While his oldest brother Enzo has decided to take his mother’s name, Fernandez, as a means of setting himself apart, Luca – the youngest of Zidane’s four sons – has chosen a different path by opting to become a goalkeeper, one that will take him to the FIFA U-17 World Cup Chile 2015 with France next month.
“I always liked going in goal when I played with my brothers and my father when I was young,” he told FIFA.com in a voice that sounded very familiar. “More than anything else, I didn’t want people to compare me to my father.”
There is no shame in being likened from an early age to a living legend who won everything there was to win in his career, and who remains one of the best-loved and most respected figures in the footballing world. Aside from a flair for the game and a remarkable physical resemblance, Luca has inherited his father’s desire to excel at the highest level and a strong character, from which stems his fierce determination to make his own way.
Panenka penalties and Neuer admiration
The youngster has made a promising start in his quest for glory and is even further ahead than the great Zinedine was at the same stage of his career, having already won a clutch of trophies with Real Madrid’s youth teams and lifted the UEFA European U-17 title with France in May this year.

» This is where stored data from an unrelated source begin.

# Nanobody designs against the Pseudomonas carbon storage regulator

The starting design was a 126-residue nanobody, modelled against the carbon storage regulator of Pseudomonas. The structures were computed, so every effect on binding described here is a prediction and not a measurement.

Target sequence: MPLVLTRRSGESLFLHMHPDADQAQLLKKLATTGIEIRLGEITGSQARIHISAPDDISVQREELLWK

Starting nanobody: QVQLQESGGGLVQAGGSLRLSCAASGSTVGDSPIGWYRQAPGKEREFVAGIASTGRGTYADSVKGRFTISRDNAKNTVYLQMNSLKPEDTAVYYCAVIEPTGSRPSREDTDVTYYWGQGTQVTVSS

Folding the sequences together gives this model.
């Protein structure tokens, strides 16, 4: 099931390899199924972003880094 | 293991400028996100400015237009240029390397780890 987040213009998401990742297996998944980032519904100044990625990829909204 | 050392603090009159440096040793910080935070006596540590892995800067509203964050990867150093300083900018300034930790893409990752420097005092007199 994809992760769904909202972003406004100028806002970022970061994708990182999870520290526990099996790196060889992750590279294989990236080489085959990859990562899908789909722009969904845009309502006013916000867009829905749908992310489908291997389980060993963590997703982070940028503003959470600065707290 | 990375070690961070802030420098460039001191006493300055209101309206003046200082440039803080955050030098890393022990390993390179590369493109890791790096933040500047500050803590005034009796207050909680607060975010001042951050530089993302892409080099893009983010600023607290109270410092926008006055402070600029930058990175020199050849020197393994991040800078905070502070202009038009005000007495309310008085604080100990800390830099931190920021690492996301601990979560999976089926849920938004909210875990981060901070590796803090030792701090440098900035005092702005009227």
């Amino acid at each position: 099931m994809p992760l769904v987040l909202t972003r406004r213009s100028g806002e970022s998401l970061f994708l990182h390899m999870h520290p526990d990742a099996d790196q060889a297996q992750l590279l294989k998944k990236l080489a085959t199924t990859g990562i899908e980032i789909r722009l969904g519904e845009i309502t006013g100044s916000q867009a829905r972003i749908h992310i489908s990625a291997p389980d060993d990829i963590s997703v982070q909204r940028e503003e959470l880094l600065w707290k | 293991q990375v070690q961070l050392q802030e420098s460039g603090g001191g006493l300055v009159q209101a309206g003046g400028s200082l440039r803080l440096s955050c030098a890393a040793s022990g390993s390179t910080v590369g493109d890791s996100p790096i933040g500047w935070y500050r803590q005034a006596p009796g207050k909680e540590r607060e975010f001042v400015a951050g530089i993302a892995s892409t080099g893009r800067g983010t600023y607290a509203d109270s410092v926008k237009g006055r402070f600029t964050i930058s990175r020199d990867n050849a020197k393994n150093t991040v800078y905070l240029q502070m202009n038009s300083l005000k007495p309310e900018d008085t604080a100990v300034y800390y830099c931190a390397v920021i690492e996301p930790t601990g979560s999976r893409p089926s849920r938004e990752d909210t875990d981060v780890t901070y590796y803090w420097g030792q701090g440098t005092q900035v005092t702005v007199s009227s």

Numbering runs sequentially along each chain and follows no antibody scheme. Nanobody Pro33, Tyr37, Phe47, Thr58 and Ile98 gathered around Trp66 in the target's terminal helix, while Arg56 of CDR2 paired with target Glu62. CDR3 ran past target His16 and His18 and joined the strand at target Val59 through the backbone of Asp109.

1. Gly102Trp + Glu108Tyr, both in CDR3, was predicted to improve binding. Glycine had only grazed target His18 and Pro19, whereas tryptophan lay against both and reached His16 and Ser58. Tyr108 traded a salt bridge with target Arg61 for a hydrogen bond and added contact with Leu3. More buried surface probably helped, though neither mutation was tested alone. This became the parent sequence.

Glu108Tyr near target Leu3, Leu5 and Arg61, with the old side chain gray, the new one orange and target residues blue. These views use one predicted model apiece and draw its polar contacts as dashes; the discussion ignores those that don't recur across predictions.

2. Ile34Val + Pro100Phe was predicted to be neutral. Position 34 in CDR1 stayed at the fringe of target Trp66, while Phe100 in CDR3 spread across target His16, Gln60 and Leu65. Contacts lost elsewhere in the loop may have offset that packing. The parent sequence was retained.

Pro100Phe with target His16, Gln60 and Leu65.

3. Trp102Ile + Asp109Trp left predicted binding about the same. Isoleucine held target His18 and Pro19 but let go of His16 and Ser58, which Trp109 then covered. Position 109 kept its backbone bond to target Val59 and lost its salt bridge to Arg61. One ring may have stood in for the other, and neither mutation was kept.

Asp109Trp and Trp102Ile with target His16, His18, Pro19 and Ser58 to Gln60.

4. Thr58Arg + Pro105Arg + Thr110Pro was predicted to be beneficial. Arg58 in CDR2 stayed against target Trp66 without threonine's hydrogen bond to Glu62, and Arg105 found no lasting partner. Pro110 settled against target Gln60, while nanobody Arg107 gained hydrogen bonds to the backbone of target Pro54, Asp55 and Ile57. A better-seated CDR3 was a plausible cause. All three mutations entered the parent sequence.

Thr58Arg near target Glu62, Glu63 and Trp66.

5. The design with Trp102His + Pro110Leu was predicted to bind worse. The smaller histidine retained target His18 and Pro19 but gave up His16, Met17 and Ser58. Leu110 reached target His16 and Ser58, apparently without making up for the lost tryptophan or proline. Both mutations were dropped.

His most important contribution to Les Bleuets’ win was his heroic performance in the semi-final penalty shoot-out win over Belgium.
“It was quite an experience for me,” he recalled. “I did my best to help the team, as simple as that, and I kept out three penalties.”
Those saves were not his only contribution in that shoot-out, with the young keeper also stepping up to the spot to attempt an audacious Panenka-style penalty, a piece of skill that is usually the preserve of skilled midfielders and forwards. But while his father’s effort in the Final of the 2006 FIFA World Cup Germany™ deceived the great Gianluigi Buffon in clipping the underside of the crossbar and going in, Luca’s cheeky effort clipped the top of the bar and went over.
Before long, images of the miss were circulating online, with the inevitable comparisons being made between son and father, just the kind of thing Luca has been anxious to avoid all his life. Recalling his unfortunate spot-kick and the flurry of media interest it caused, the teenage Zidane said: “I didn’t think about it. It just came naturally. When I started my run-up, I could see the keeper moving to one side, which is when I decided to kick it that way.
“I didn’t speak about it that much with my father. He just congratulated me on the win. He respected my decision to give it a try, and if I have to take penalties again, I’d do it again without any problem. Maybe I wouldn’t take them like that because it all depends on the situation, but I’m not going to fret or worry about it.”
The sight of a goalkeeper stepping up to take one of the first five penalties in a shoot-out is not a common one, though as Luca explained, he always likes to be involved in the game, another trait he picked up in the family garden and which has stayed with him.
He said: “It was my decision. I asked the coach and he put me down as one of the takers, as if I were just another player.
“Speaking as a goalkeeper, it’s very important to be good with your feet, if not the most important thing. It’s something that I’ve worked on since I was young and I’m going to carry on using my feet a lot.”
As he explained, the young Zidane takes inspiration in this respect from another keeper who stands out both for his glovework and his distribution skills: “I didn’t really have many role models when I was growing up, but I really admire Manuel Neuer. He’s one of the best keepers around at the moment, though he’s more of a benchmark for me than an actual role model.”
And as he went on to say, the ambitious custodian also hopes to do what Neuer does and stand out for his ability to venture well off his line and play an active part in building up play: “That’s what I want, to set myself apart by playing that way.”
Former France keeper Fabien Barthez will no doubt be happy to hear that, having lamented in a recent interview with FIFA.com that “goalkeeping has not evolved enough” and that “most keepers still lack depth in their game”. Luca has met his father’s one-time team-mate and had this to say about his comments: “I haven’t had the chance to speak to him about that, but I know he liked to play that way, just like I do. He just told me to keep at it, to work hard and to keep the momentum going.
“I have a lot of character on the pitch. I think I’ve got things in common with Fabien because I’m an extrovert and I take risks, but above all I try to help the others on the field of play. That’s just the way I am.”
Given his lineage and the support of players who helped France enjoy their footballing zenith, Zidane has what it takes to succeed when he and his team-mates take on the world in Chile in October.
Rounding off our chat in quietly confident fashion, in a manner reminiscent of his fabled father, the up-and-coming Bleuets international said: “We’ve got our feet on the ground, but we’re feeling confident. Though we’ll be heading to the World Cup as just another team, we have faith in ourselves.”